I Consulenti, concludono ritenendo che “la causa più probabile che indusse nell’ischemia mesenterica e la successiva perforazione intestinale sia da individuare nella “sepsi severa, evoluta successivamente in shock settico, cui va ascritto il decesso del paziente …… una tale condizione clinica comporta tassi elevati di mortalità fra il 40% ed il 70%.”

Preso atto delle risultanze medico-legali, il Tribunale esclude che vi siano state violazioni di leges artis, le quali abbiano assunto una qualche efficienza causale o concausale nell’aggravamento delle condizioni di salute e nel conseguente decesso, da parte di alcuno dei sanitari che a vario titolo ebbero in cura il paziente nel corso dei 13 giorni dell’agosto 2013.
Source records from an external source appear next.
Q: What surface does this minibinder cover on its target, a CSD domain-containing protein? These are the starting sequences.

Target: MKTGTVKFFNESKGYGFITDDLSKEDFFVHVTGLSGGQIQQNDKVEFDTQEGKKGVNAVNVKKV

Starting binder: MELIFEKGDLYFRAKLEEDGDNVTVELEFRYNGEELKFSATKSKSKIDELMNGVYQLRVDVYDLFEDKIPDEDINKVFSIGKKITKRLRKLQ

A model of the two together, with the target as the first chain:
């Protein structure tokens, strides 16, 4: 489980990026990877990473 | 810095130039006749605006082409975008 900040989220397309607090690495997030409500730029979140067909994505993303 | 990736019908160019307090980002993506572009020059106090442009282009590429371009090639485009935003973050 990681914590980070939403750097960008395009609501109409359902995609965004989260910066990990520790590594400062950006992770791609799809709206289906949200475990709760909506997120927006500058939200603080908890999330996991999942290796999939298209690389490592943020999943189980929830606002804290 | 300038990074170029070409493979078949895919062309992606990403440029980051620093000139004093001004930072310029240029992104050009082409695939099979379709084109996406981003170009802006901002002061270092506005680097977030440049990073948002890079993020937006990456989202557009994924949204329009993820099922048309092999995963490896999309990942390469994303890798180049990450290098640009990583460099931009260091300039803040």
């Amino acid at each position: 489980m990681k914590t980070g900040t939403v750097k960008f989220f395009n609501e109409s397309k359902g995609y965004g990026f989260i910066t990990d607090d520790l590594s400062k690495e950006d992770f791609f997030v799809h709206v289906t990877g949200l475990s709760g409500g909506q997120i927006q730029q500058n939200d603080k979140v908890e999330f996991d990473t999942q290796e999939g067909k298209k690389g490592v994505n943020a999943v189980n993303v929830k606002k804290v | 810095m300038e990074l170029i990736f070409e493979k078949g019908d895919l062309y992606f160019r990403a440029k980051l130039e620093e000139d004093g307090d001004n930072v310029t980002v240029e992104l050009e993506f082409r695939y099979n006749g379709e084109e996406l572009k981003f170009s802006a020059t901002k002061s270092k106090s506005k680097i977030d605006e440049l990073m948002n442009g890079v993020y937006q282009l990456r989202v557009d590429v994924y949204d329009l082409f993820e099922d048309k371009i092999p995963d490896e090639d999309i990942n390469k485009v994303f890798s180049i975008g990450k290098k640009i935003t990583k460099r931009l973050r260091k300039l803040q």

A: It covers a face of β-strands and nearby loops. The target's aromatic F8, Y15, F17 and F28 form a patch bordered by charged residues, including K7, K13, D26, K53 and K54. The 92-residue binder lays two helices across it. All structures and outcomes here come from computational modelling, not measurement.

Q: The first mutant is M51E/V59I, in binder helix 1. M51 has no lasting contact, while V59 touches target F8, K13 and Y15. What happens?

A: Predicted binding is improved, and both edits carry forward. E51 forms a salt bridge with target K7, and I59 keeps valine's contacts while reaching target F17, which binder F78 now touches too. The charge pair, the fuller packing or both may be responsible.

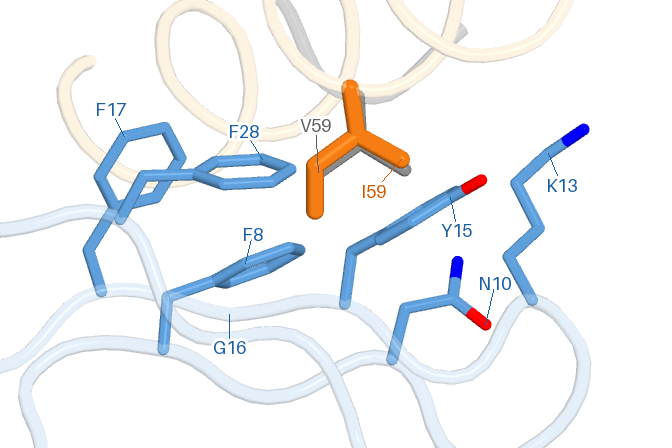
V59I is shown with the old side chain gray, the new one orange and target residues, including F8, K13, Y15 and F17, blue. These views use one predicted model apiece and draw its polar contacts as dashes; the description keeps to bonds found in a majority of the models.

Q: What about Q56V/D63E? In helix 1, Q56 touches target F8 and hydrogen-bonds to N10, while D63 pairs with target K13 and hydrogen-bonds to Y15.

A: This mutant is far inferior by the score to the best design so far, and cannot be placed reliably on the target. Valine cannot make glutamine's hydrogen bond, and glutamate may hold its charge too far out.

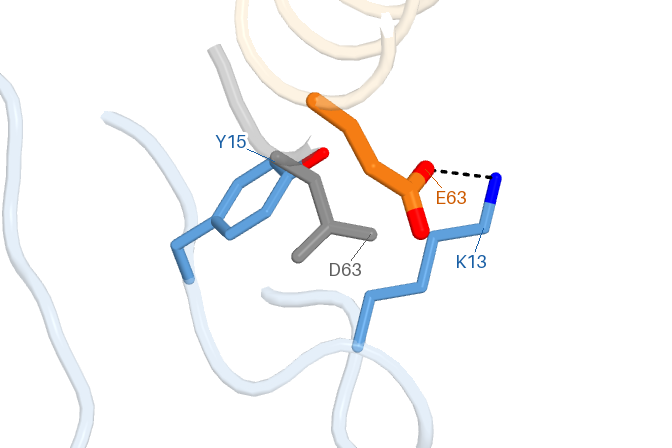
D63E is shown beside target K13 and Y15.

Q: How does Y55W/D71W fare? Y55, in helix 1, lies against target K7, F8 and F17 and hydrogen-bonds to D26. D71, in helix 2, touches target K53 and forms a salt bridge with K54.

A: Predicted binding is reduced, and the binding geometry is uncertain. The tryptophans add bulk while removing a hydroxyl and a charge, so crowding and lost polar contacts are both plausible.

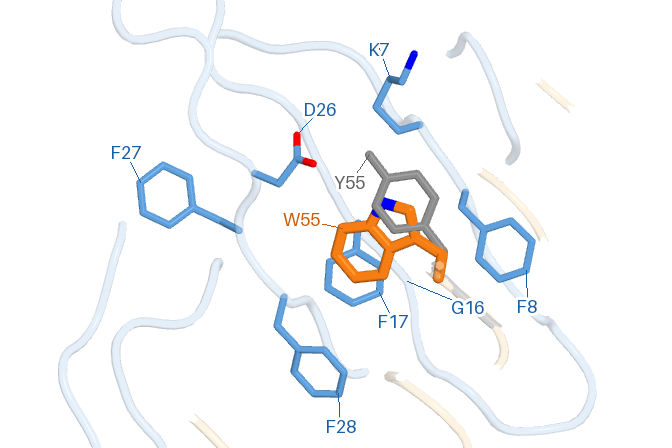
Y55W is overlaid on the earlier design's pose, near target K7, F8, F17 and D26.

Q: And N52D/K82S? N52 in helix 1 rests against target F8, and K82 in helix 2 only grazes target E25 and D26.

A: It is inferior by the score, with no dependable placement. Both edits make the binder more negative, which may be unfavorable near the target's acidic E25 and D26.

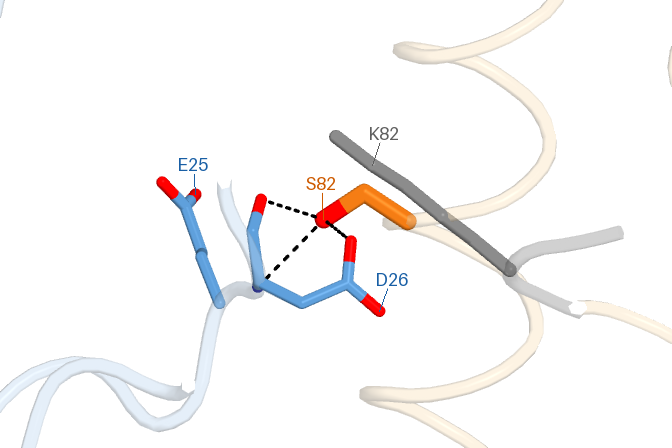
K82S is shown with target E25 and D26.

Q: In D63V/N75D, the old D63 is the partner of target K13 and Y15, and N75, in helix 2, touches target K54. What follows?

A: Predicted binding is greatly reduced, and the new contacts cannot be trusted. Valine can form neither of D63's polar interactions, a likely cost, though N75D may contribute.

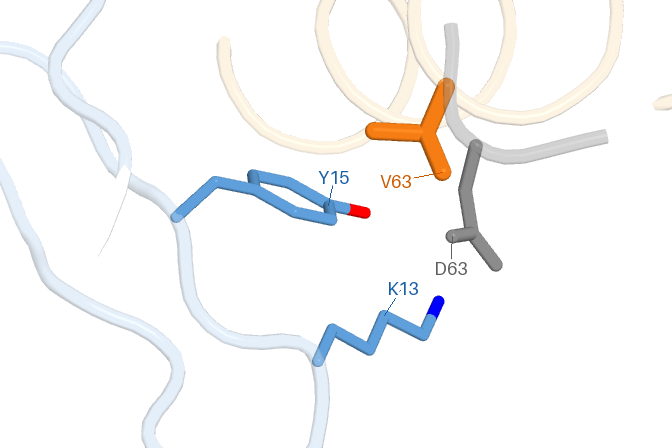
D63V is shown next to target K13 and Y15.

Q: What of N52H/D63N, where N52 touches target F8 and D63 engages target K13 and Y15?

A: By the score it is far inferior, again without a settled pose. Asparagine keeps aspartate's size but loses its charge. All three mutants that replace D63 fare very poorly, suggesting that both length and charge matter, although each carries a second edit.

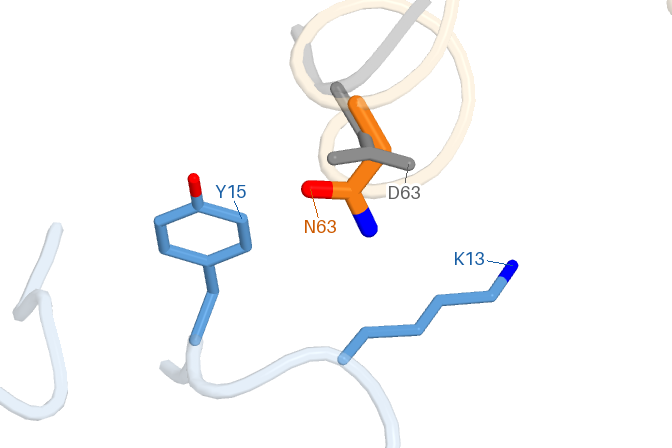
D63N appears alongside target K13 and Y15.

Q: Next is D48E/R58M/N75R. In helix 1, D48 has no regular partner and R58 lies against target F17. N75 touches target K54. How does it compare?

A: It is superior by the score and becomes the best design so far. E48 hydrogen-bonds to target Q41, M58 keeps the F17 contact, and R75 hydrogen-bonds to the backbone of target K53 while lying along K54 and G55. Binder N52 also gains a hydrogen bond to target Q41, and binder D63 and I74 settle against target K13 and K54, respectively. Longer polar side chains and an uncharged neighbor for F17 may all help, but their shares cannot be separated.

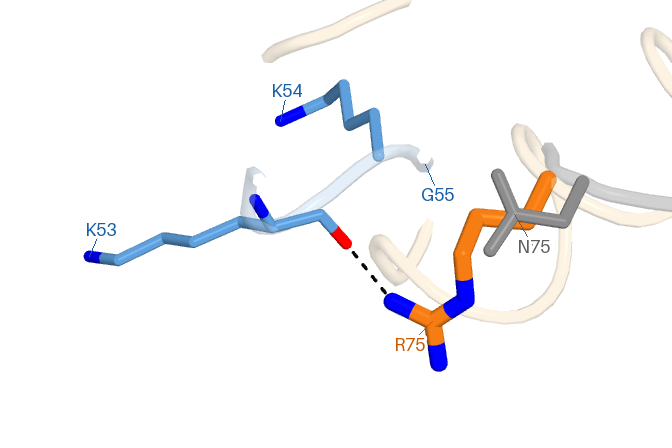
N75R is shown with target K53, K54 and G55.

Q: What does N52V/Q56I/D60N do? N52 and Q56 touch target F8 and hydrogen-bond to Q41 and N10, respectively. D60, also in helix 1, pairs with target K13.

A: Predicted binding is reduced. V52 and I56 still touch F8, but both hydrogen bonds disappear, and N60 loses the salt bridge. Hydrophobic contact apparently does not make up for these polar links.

In particolare, secondo quanto emerso dalla relazione medico legale svolta nell’ambito del procedimento penale n.7003/13 RGNR, viene escluso che vi sia stato ritardo nella diagnosi della perforazione intestinale ischemica e nel trattamento chirurgico, né si sono riscontrati errori nella esecuzione di questo.

Per tali ragioni, la ASL ed i Sanitari hanno adempiuto all’obbligazione contrattuale con la diligenza richiesta dalla “natura dell’attività esercitata” ( art. 1176, comma 2, c.c. ), effettuando diagnosi e cure tempestive.

L’esito infausto delle cure è derivato da complicanze sopravvenute dipendenti esclusivamente dalle condizioni del paziente, il cui negativo epilogo è statisticamente ricorrente (fra il 40% ed il 70%) e dunque da un fattore – che sia pur statisticamente prevedibile – ma non evitabile da parte dei sanitari.

Le domande degli attori vengono, dunque, rigettate atteso il difetto di prova del nesso causale.

Le spese di lite seguono la soccombenza e vengono liquidate in euro 5.000,00, oltre accessori e spese forfettarie che gli attori devono corrispondere ad ognuna delle arti convenute.